The Court of Appeals demonstrated, in multiple ways, skepticism that the Common Pleas Court's dismissal was an above-reproach judgment. The Court of Appeals then dismissed the appeal, itself, solely based on the outcome of a referendum which took place more than a year after the meetings charged with violating the law. From a lay perspective (and nothing more than that), the dismissal appears to say "having called a lower court's judgment of this matter into question, we now decline to rule one way or another on whether certain activities broke the law, owing to an event which took place after the activities."
It's entirely understandable that consternation has followed, on the part of both parties in the case. In fairness to the Appeals Court, the judiciary's primary job is to issue judgments on the basis of often complex law, rather than to practice public relations. (For example, it is odd that the court scheduled a mediation hearing after the outcome of the referendum, then determined that this outcome merited outright dismissal of the case. But, quite conceivably judges are unable to rule on a motion until it has been made. These are deep waters and an actual attorney can offer far superior speculation, at minimum.) All the same, it seems questionable to blame
Senator Skindell for causing doubt among the public about compliance with open-meeting laws, as part of a devious scheme.
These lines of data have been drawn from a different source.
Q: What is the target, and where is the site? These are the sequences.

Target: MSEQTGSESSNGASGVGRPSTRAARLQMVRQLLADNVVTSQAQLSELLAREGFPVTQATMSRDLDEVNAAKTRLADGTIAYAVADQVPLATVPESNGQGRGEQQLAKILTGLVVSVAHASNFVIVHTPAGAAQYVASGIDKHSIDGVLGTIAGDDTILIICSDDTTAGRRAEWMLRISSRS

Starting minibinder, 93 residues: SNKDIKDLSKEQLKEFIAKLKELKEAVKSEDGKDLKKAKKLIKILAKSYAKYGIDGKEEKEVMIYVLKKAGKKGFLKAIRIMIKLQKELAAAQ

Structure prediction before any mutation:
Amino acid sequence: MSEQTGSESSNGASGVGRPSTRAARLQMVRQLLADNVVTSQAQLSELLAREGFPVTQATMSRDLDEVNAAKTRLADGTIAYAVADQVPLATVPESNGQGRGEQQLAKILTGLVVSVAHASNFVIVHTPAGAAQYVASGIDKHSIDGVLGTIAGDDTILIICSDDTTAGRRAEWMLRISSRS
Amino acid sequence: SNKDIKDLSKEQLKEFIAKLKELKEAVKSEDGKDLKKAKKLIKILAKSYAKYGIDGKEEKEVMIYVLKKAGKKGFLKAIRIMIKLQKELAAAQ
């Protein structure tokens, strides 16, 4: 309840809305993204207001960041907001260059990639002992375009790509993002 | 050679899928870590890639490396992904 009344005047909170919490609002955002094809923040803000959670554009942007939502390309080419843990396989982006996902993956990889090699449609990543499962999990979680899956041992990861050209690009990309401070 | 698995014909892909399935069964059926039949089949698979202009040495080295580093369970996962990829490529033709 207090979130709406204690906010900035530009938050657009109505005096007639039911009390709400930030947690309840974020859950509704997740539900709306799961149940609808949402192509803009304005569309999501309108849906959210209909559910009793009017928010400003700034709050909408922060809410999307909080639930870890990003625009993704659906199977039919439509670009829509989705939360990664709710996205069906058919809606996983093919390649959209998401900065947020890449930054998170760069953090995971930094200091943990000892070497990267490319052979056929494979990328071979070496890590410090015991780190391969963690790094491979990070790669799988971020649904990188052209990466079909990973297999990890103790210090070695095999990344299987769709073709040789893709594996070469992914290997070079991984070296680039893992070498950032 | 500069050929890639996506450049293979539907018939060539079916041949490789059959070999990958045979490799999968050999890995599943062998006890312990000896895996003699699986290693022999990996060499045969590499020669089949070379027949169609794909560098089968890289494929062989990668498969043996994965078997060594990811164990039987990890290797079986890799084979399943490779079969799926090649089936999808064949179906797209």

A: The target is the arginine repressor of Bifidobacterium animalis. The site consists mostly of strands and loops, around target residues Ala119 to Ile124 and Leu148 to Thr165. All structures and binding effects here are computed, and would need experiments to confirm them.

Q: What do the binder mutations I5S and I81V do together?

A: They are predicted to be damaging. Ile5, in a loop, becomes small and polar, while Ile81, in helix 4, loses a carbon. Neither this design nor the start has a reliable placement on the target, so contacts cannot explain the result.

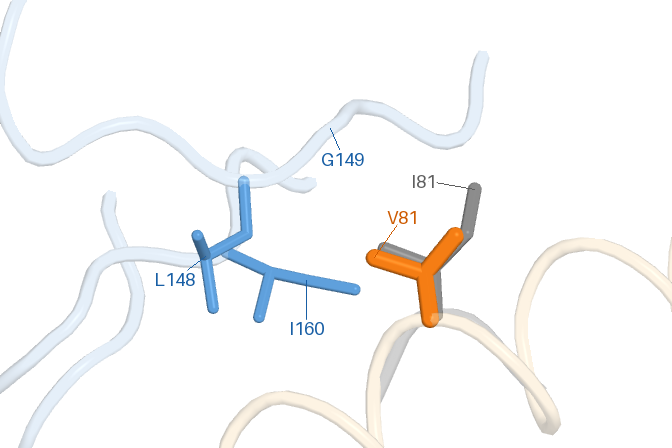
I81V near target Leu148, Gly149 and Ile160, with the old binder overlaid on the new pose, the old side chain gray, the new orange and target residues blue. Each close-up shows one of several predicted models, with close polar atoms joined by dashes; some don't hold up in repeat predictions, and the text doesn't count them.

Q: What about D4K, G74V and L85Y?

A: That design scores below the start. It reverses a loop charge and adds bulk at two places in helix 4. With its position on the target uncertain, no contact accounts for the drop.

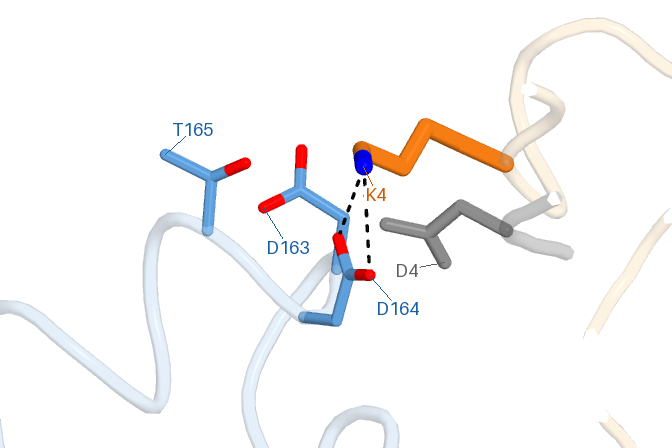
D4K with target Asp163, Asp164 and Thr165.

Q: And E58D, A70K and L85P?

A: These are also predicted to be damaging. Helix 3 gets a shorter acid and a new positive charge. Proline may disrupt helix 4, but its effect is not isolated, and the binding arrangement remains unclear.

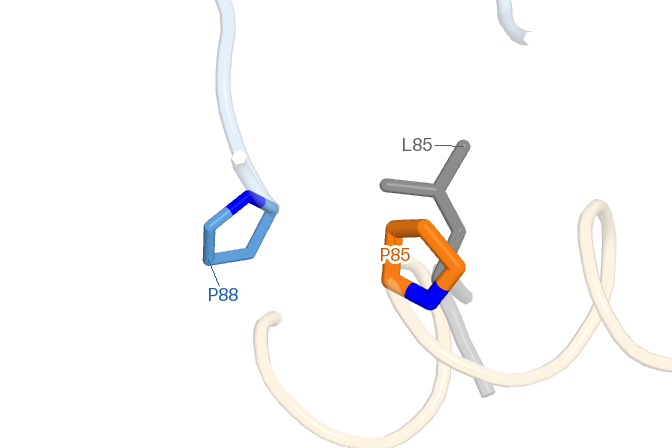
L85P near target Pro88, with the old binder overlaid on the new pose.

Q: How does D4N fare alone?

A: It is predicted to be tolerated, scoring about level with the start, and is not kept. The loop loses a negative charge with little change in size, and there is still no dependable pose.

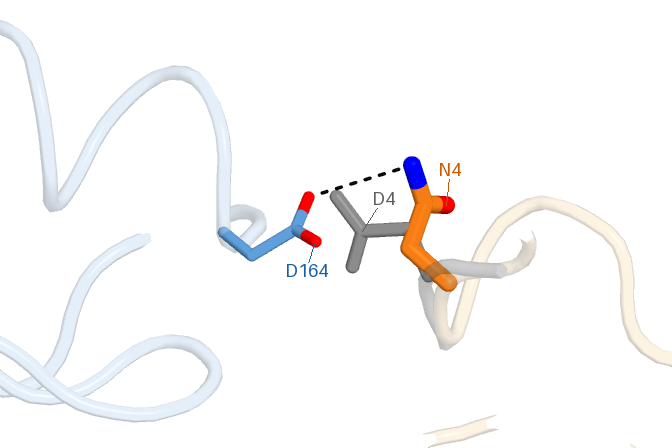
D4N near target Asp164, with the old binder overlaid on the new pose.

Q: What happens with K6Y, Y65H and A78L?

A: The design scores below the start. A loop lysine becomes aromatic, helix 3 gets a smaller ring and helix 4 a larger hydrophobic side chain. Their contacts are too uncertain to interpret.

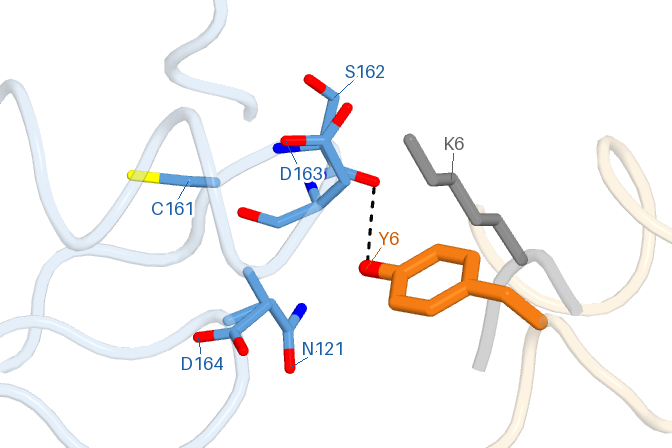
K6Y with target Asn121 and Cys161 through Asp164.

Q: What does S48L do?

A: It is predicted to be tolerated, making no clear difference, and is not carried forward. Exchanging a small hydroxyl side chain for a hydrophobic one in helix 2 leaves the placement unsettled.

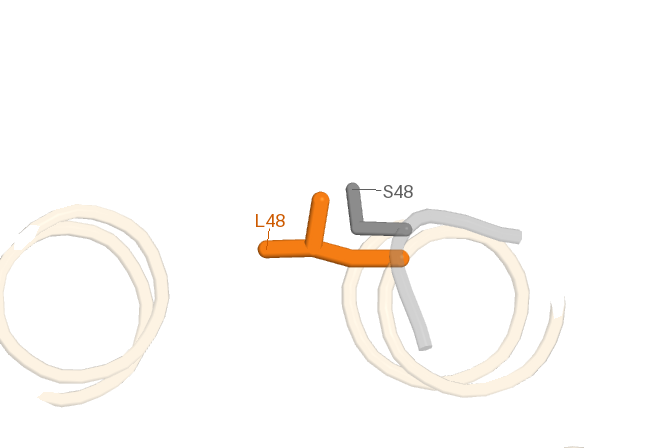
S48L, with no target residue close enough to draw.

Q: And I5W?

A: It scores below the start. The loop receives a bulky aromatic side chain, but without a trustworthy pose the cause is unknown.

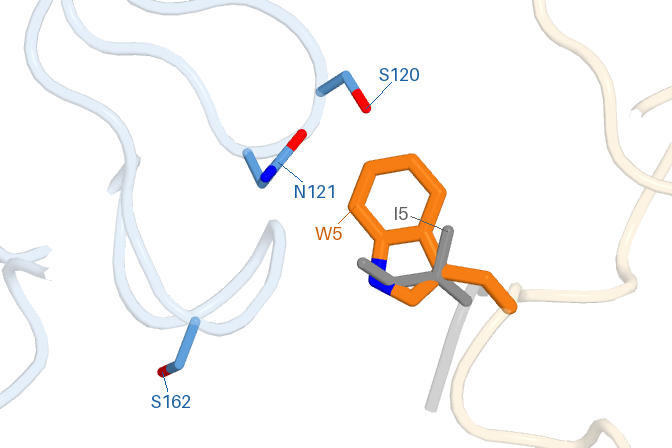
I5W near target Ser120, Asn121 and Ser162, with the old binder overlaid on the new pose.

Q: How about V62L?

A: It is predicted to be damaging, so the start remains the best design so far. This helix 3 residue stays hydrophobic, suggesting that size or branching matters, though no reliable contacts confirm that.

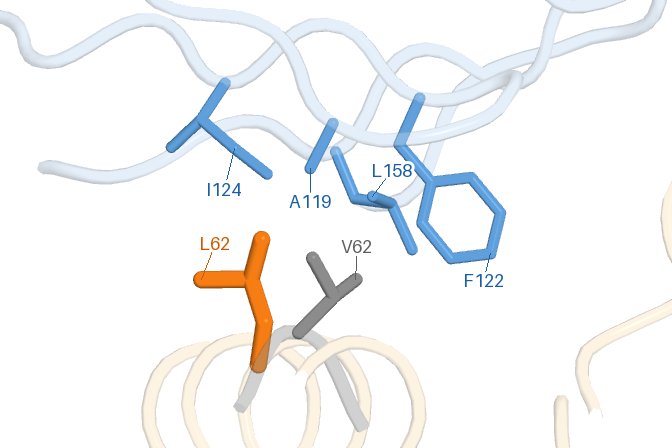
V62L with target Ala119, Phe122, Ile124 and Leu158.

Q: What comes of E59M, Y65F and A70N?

Once more: He has proposed that his actions are motivated by concern over violation of open-meeting laws. His record and corroborating interpretations argue that this explanation is sincere; the Appeals Court's own action suggests that his personal judgment is at minimum not an unreasonable one.
One may still differ with his judgment. But asserting that it is completely unreasonable, or that therefore he is acting deceptively based on some secret and dishonorable motivation, does seem unwarranted.